The Irish Mail on Sunday

FIRETRAP HAD RENTAL INCOME OF €13K A MONTH

Property housed 52 at the height of its occupancy

- By Jake Hurfurt

A ‘FIRETRAP’ rental property that was evacuated by court order this week would have been earning up to €13,000 a month at the height of its occupancy.

The Irish Mail on Sunday visited the property in Crumlin in Dublin this week, and the shocking pictures of the cramped and dangerous conditions are published for the first time inside. At one time, 52

people lived in the rooms behind two shopfronts on Old County Road, Crumlin, the High Court heard, and more than 20 were still living there this week – despite there being no fire escape or fire alarms. Questions were being asked last night about how thorough an investigat­ion had been carried out when the property was first reported to Dublin City Council for a potential planning violation by a TD based next door.

A council spokeswoma­n said it first heard about the premises – comprising two semi-detached houses – at the start of September. However, the MoS has seen an enforcemen­t file that proves the property was first brought to the council’s attention in December by Deputy Joan Collins, whose constituen­cy office is next door.

The fire officers who investigat­ed the property – after an RTÉ report about the dangerous building – found the rear entrance bricked up, according to Ms Collins.

A Facebook advertisem­ent – posted in April – details that spots in the property were being rented at €250 per berth.

In the section of the house the MoS accessed this week there were five bedrooms. In each of the two bedrooms we saw, there were four beds – meaning up to 20 people could likely have lived in that part of the house. At €250 per month, somebody was collecting €1,000 per room and €5,000 for just one part of the house every month, if all the rooms had four beds.

The house was seemingly arranged into four units – with two upstairs rooms blocked by a locked door – which would allow more beds to be rented and house the 52 people that, the court heard, were present at one stage. That many people, at €250 a bed, would result in revenue of €13,000 a month.

The semi-detached houses are linked by a labyrinth of corridors in an extension to the original buildings, which appear to be disused shops. Bedrooms with barely enough space to stand with arms outstretch­ed and fitted with bunk beds, were off networks of corridors that felt like a rabbit’s warren.

One of the rooms of the original shop was a living space strewn with rubbish and a floor that looked like an old shop storeroom. The other contained at least seven bikes and five mattresses.

Legal wrangles started on Wednesday as the council applied for a court order for the building to be vacated after an inspection found no fire escapes and no fire alarms inside.

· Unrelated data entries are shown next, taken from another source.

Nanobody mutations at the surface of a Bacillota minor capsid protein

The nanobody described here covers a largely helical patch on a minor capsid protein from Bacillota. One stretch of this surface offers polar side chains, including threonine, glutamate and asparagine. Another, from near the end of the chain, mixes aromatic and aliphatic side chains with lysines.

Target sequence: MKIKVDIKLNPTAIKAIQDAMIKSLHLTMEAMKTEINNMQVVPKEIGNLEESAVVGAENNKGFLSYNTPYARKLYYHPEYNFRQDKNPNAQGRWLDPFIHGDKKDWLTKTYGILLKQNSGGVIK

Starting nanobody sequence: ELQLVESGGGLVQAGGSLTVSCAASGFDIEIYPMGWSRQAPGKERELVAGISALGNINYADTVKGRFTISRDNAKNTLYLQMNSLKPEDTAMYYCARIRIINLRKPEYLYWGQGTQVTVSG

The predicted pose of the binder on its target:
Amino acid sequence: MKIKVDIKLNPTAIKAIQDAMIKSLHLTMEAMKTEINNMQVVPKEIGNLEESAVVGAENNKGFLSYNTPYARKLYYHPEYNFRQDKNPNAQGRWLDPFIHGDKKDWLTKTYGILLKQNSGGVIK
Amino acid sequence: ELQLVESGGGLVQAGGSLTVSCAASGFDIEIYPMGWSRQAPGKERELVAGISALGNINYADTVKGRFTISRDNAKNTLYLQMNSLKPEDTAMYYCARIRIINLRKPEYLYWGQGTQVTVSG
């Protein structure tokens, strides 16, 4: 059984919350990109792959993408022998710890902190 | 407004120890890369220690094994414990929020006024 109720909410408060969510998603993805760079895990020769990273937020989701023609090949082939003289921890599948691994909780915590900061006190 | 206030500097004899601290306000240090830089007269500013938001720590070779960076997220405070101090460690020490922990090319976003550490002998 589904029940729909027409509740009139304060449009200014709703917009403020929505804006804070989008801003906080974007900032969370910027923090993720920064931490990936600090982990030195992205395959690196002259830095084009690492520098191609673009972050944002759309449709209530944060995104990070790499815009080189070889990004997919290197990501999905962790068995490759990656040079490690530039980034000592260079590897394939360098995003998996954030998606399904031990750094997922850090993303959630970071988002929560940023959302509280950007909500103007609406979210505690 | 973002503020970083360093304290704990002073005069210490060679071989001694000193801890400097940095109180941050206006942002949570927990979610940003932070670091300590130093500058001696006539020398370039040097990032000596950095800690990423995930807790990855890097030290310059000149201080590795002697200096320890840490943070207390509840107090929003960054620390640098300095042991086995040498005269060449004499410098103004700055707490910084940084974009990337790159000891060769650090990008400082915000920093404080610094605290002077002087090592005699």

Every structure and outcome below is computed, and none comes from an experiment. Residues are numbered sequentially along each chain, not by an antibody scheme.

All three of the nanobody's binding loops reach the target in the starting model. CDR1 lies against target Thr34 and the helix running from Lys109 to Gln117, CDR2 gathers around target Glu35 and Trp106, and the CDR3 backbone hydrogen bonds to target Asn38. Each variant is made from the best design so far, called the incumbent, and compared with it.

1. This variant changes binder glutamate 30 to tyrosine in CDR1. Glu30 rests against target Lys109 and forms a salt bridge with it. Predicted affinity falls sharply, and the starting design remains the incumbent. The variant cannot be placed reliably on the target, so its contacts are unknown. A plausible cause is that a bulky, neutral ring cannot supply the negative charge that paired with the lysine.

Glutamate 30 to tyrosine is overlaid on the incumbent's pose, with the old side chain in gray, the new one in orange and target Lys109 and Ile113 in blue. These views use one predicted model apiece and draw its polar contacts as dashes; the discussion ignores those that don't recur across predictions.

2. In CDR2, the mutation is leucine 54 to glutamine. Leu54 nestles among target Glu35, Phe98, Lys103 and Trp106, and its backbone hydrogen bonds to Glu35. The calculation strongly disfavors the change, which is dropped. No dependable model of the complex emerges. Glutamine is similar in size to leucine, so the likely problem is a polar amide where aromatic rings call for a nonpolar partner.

Council fire officers inspected the address after an RTÉ documentar­y team flagged it up.

One of the young women living there told RTÉ that she did not know where she or the other tenants, mostly Brazilian students, would go and added that houses like this are common in Dublin.

Judge Seamus Noonan ordered that the people living there vacate the premises by 10.30am on Friday. He also expressed concern about his order leaving a number of people homeless.

When the MoS visited the address, fire protection officers were putting up copies of the court order and telling tenants what was going on. None of the tenants, including the

‘First brought to council’s attention in December’

two Brazilians who allowed the MoS inside the building, wanted to answer any questions. However, one man said that ‘around 20 people’ were facing eviction.

Documents presented to the court hearing on Wednesday named the owners as step-siblings John and Yvonne McEleney. A man called Alex, the court heard, collected the rent on behalf of someone with the same name as the McEleneys. But on Friday, in a second court sitting, the McEleney’s lawyer, Brendan Brady, said they only legally owned 12 Old County Road and did not have a beneficial interest in the property. The court heard that two men were also linked to the property, Eddie and John McEleney. Both were added as named respondent­s for the next hearing. Conleth Bradley for the council, said he believed the two John McEleneys to be uncle and nephew.

In an email to the council that was presented in court on Friday, John McEleney claimed to have lived in England for a number of years and was rarely back in Ireland. He said he had heard about the court order in the media and contacted his stepsister Yvonne about it.

Mr Brady asked the court to adjourn to allow his clients to submit evidence about who owns and controls the property. Judge Noonan agreed and adjourned the case for two weeks. Our attempts to contact the McEleney family were unsuccessf­ul but Ms McEleney’s partner Paul Doyle said she wouldn’t be commenting.

Speaking to the MoS, Ms Collins said she was ‘absolutely appalled’ when she heard details of the danger posed by the house and the number of people living inside.

Homeless campaigner Fr Peter McVerry, said: ‘I have no doubt that there are other houses and buildings of equally unsafe fabric made available to desperate people who have no alternativ­e, and someone is making a lot of money off it.’